DOLE: Why should our daughters be gripped with fear when they enter a shopping mall parking lot? And it seems to me that we've got our work cut out for us.
We have a mounting drug crisis as well. Though the current administration just recently noticed it, and they've been talking a lot about fighting drugs.
Well, Ronald Reagan and George Bush were serious about solving the drug problem. And a lot of people thought it couldn't be done. But it was. Marijuana use declined. Cocaine-related deaths down, use of heroin and LSD down. But here, as well, things are moving in the wrong direction. The numbers are going back up.
Teen drug use has nearly doubled since President Clinton took office. And about the most memorable thing you can remember about this administration came from the former surgeon general, Jocelyn Elders. What was her drug policy? She said that drugs ought to be legalized, that was the drug policy of Jocelyn Elders, who's no longer with us, fortunately, in that capacity.
So it seems to me that we, in addition to raising some of the questions, we ought to be talking about some of the problems. And let me just do that very quickly.
The sheriff just told me about the rising rate of juvenile crime.

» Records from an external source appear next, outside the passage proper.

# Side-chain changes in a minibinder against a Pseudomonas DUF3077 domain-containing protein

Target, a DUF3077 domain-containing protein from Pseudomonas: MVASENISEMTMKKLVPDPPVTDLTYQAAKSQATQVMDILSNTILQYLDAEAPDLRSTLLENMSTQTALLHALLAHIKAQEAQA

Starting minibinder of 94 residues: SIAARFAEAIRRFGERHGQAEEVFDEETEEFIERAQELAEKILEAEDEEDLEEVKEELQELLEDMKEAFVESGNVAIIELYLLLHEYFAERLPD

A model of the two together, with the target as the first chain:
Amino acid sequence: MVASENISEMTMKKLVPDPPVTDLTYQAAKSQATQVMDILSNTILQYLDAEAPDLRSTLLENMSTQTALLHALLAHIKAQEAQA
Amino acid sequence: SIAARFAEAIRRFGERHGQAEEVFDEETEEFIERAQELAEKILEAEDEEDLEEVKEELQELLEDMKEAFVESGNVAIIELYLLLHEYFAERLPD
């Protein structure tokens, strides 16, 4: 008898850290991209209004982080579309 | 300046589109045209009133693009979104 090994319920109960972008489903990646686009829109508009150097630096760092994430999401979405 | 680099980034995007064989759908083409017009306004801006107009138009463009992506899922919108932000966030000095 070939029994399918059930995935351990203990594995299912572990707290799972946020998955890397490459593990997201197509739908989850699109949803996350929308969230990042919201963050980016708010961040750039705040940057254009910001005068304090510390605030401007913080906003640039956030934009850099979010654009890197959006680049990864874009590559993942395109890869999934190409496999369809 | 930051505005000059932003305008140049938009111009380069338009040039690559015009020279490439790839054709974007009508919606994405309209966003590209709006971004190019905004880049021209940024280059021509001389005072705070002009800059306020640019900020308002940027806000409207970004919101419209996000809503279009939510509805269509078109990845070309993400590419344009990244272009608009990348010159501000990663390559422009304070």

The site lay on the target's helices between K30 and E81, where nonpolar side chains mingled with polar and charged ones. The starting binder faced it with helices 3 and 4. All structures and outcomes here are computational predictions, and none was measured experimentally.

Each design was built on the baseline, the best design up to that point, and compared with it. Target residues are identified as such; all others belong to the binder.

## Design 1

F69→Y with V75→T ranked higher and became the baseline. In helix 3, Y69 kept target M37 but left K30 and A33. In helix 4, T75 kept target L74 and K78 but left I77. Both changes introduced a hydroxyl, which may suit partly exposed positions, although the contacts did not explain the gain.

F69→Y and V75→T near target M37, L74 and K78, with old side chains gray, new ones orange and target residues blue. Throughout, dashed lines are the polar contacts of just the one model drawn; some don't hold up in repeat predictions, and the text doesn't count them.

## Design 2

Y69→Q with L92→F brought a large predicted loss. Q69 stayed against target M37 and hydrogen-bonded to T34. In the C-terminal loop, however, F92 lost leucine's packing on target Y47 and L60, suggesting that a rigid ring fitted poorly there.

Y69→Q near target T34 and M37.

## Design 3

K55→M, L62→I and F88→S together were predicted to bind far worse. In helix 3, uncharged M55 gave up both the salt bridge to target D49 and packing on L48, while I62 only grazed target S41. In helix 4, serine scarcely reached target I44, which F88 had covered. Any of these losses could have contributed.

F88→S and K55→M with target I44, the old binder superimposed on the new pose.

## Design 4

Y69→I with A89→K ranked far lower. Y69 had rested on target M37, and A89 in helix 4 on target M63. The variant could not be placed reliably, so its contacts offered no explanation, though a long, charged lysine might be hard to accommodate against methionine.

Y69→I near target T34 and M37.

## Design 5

The murder rate among 14-to 17-year-olds more than doubled, rising 172 percent between 1985 and 1994.
Thirty-five percent of all violent crime is now committed by offenders less than 20 years of age. And I think you told me that 18.
(UNKNOWN): 18, under the age of 18.
DOLE: Eighteen and under the age of 18 in there for violent crimes, murder, first degree murder. We worried once about children having children, now we're worrying about children killing children. And juvenile arrests may double by the year 2010, and some of today's newborns will become tomorrow's 14-year-old killers, super predators, as the experts predict.
And I won't pretend that this is a simple issue. Too many children are born to circumstances few of us can imagine, mean streets, and loveless homes. And these children are American citizens like the rest of us, and our leaders should never rest until we have found ways to reach out and offer hope to everyone. And at the heart of juvenile violence is the breakdown of the family.
It seems to me that we need to change things. Thirty percent of our children are born into homes without fathers. In 15 years, under the current rate, the number will exceed 50 percent. And no society that calls itself civilized can sustain this frightening trend.
And at its best, government can help families, and its worst it can hurt families — whether by taxing them too much or failing to deliver a quality education.
But of all the wrong turns taken by big government, none has been a great disaster than welfare. The system treats marriage, work, and personal responsibility as irrelevant. It has produced a culture of illegitimacy, depency, and self-destruction.
Rebuilding the family is the best juvenile crime prevention program we could hope for, and we can start by reforming welfare. And last week I announced...
I announced a program to end welfare. Remember presidential candidate Clinton said we're going to end as we know it. Well, he's already vetoed it twice. So just wait about seven more months, and I'll end it as we know it. And we'll keep our word, and we'll sign the bill. And we'll put people back to work.